I’m out of here — have a great weekend!

6 replies
  1. bloopie2 says:

    Ah, yes, the Internet Of Things. “Amazon gadget hijacks owner’s heating after hearing radio report. Echo, a home automation gadget, reset its owner’s thermostat after mistaking an NPR broadcast on its capabilities for a voice command.”
    But, you know, this raises some real possibilities. If my spouse tells me to do something, can I have Alexa/Siri/Whoever respond? Can Echo not must manage, but also perform, my household chores? Call the kids down to dinner?
    Friday ruminations (wishes, really).

    • Jim White says:

      Be careful what you wish for. Because your kids will hack Alexa so fast your head will spin while you’re having pizza delivered for every meal through eternity.

  2. bloopie2 says:

    It turns out there’s an easy way to stop your mobile calls from being intercepted. See below. It seems, though, that one disadvantage would be that your call might not actually quite get through to the other end as desired.

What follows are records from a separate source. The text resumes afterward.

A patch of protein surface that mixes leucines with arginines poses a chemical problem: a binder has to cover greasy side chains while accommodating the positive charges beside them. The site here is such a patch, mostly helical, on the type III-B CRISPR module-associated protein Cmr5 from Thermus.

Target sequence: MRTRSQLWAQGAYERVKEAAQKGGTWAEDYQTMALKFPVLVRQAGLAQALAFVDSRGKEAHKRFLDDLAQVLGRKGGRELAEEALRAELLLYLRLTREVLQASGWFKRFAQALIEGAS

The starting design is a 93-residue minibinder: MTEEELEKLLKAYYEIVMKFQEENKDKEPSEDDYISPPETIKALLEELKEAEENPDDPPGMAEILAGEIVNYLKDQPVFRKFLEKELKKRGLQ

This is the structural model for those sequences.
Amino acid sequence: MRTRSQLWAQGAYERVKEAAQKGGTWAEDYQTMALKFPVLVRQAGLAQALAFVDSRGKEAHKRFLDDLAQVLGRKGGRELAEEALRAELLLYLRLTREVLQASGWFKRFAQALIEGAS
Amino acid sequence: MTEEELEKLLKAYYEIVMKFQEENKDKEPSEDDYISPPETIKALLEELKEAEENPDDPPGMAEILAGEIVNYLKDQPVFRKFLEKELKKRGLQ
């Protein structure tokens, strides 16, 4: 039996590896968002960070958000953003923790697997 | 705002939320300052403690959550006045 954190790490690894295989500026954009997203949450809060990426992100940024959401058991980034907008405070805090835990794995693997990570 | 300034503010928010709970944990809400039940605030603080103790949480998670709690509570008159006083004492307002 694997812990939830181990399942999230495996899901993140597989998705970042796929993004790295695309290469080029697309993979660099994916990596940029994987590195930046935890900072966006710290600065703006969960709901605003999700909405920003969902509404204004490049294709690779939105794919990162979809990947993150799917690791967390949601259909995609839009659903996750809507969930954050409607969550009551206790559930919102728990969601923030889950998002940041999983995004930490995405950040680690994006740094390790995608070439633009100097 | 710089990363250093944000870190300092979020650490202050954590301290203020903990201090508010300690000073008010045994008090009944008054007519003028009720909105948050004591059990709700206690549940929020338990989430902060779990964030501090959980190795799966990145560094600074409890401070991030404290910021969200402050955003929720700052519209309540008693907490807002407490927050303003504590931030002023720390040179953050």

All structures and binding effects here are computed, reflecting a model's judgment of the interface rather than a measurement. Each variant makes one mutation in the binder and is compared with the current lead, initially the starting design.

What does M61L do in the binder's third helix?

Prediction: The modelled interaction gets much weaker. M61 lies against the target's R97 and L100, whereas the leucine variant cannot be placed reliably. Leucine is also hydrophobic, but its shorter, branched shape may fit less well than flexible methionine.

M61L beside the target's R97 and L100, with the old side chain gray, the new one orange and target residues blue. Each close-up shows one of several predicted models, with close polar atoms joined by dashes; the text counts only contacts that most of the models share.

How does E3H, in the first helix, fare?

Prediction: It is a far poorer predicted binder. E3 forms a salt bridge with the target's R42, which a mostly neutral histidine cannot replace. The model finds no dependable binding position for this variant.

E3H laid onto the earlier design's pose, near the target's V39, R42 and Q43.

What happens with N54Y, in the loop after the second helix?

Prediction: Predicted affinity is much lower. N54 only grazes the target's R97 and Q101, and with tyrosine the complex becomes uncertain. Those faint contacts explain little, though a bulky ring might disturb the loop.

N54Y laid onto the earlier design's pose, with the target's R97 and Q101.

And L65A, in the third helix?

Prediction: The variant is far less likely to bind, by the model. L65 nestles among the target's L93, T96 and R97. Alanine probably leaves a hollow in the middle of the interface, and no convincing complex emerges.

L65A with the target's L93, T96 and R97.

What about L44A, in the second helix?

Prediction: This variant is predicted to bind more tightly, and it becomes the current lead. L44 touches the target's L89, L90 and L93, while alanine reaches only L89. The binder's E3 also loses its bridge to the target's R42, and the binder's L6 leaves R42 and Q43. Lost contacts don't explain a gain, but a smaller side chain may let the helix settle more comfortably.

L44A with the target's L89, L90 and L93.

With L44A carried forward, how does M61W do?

    “Chicago man faces felony charges for using cellphone jammer on the train because ‘he gets annoyed at people talking’ around him.”

  3. bloopie2 says:

    OMG, that WV software patch article is a howler. Here’s a couple lines to whet your appetite.
    According to the report, the previous version of the cheater code … caused the car to erroneously switch into clean test mode, and it led to increased wear [!!!] on the particulate filter,” the report continues. … When Ferdinand Piech took over as CEO of Volkswagen in 1993, one of his first orders of business was to adapt Toyota’s continuous improvement philosophy, called “Kaizen.” … or KVP. 20 years later, KVP was so rigorously implemented that even the cheating was improved, well after it had come to the attention of the regulators.”

  4. earlofhuntingdon says:

    One would need to revise Irish economic statistics by trying to eliminate all the pass through items, such as claimed receipts from sales and use of IP, that are allocated to Ireland but never get there except as accounting entries, and, therefore never benefit the Irish economy. Ireland is a preeminent tax haven. That’s the part of its economy which is expanding. If that deprives dozens of other countries of needed tax revenue (it does), the Irish seem to say, eat potatoes or have another Guinness [:-)]. Sadly, many other countries are trying to emulate Ireland rather than seeking to close the closeable loopholes that allow such massive tax dodging.